PROBLEM DESCRIPTION - Please check every line of the listing for "kept" and copy each line where it is found.

DATA FOR ANALYSIS -

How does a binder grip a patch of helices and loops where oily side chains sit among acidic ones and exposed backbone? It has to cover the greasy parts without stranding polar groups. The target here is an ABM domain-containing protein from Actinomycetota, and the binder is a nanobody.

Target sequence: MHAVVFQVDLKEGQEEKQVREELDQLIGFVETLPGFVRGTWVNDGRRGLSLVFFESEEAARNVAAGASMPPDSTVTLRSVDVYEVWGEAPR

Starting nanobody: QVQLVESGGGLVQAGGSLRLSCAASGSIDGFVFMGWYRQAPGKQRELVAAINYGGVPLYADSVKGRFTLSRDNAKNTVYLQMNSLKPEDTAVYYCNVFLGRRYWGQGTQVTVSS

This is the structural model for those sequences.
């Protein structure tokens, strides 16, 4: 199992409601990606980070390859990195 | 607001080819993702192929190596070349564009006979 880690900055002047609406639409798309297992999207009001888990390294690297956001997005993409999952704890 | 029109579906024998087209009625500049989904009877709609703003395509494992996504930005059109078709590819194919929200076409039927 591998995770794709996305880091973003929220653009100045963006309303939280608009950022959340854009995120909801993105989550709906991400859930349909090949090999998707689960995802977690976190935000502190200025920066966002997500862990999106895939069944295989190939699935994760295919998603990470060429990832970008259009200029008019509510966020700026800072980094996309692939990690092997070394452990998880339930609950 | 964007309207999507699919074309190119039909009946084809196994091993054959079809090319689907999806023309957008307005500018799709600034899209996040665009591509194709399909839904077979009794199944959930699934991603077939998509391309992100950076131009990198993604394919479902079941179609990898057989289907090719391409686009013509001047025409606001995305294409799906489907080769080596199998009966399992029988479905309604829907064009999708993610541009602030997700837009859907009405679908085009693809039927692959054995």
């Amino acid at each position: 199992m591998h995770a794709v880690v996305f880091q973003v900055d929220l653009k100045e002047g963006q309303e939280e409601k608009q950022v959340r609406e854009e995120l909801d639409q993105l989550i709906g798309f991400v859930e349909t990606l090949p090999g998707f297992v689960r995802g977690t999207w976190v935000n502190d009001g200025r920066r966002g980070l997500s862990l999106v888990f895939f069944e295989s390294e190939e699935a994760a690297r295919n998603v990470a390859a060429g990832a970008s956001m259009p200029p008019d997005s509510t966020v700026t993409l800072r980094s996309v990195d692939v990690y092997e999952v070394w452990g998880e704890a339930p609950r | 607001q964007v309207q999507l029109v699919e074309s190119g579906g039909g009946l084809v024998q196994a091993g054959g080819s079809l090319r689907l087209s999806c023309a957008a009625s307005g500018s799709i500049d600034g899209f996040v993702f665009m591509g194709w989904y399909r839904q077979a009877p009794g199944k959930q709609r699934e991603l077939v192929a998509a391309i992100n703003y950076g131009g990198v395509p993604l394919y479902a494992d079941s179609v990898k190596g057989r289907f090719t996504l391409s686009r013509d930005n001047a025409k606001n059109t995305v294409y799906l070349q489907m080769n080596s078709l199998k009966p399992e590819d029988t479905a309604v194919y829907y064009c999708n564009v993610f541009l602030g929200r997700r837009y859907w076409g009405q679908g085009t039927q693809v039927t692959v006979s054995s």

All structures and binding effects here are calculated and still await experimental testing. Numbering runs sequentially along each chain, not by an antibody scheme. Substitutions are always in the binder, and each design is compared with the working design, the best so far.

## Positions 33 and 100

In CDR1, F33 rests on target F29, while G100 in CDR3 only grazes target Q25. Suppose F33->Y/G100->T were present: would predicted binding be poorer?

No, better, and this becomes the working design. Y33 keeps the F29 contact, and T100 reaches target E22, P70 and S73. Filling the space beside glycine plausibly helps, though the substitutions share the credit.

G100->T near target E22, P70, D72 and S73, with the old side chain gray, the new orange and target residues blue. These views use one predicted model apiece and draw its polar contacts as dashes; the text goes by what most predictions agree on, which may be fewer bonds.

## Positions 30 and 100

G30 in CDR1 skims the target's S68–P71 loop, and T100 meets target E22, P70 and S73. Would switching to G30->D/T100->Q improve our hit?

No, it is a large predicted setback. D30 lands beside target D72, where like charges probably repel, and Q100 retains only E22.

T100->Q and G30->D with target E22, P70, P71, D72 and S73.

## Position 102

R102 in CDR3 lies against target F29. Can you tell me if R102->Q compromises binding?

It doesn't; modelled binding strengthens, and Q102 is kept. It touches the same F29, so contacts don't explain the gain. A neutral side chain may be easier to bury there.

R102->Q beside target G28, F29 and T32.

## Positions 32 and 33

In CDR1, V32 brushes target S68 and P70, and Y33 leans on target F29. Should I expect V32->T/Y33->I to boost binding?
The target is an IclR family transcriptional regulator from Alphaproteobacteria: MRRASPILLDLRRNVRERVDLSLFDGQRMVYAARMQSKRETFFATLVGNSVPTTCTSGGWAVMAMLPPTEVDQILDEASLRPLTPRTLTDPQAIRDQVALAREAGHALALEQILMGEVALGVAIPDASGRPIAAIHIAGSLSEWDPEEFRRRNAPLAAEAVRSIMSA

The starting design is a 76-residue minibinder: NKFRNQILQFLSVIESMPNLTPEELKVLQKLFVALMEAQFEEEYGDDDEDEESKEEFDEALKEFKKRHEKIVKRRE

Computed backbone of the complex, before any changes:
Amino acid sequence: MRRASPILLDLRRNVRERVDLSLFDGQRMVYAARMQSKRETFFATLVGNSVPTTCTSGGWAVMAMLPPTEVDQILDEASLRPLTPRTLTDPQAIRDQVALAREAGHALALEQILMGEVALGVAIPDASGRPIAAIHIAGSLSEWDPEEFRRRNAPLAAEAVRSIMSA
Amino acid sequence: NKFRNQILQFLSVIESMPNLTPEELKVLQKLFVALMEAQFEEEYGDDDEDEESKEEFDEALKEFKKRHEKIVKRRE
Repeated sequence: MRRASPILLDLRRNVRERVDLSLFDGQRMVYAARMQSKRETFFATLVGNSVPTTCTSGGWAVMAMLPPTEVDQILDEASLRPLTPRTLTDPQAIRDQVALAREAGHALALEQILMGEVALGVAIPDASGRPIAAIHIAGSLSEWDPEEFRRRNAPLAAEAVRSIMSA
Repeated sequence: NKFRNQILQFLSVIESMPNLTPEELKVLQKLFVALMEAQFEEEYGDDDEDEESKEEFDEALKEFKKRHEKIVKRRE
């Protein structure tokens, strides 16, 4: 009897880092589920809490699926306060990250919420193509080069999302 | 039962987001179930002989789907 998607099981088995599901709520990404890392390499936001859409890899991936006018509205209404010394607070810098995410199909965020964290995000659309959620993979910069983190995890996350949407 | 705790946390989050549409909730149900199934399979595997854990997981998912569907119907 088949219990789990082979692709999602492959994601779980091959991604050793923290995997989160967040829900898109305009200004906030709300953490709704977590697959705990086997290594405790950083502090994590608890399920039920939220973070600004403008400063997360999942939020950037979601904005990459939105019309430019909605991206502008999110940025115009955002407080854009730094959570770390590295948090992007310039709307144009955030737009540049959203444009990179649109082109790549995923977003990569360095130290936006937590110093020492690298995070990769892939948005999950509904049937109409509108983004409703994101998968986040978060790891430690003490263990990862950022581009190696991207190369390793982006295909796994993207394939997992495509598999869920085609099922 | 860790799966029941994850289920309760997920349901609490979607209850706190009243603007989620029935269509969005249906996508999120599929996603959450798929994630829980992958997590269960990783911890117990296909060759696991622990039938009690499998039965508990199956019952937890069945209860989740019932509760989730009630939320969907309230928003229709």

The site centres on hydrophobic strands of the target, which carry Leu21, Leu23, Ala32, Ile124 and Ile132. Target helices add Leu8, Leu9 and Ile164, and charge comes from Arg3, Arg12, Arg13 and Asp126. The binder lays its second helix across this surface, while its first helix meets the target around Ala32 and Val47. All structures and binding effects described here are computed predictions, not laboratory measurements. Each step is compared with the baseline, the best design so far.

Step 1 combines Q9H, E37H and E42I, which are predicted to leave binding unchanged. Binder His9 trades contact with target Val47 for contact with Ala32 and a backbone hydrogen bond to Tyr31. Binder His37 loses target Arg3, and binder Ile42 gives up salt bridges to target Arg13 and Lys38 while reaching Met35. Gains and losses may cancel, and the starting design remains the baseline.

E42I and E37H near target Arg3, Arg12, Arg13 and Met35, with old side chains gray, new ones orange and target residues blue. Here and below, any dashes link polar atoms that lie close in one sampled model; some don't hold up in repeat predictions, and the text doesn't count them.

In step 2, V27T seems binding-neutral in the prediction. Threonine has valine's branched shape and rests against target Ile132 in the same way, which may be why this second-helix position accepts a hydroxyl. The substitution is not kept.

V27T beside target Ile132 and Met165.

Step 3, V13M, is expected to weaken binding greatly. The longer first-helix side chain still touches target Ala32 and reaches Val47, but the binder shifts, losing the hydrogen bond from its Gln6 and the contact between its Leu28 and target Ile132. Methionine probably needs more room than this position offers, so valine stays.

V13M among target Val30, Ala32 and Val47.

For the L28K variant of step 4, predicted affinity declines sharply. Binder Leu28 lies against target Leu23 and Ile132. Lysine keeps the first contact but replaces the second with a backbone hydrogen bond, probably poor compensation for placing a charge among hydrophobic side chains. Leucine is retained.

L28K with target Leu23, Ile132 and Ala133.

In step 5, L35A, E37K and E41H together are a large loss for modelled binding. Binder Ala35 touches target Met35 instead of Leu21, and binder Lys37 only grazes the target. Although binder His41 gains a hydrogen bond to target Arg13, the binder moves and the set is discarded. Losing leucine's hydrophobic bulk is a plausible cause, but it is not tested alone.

RESULT BELOW -
It doesn't; modelled binding strengthens, and Q102 is kept. It touches the same F29, so contacts don't explain the gain. A neutral side chain may be easier to bury there.
In step 2, V27T seems binding-neutral in the prediction. Threonine has valine's branched shape and rests against target Ile132 in the same way, which may be why this second-helix position accepts a hydroxyl. The substitution is not kept.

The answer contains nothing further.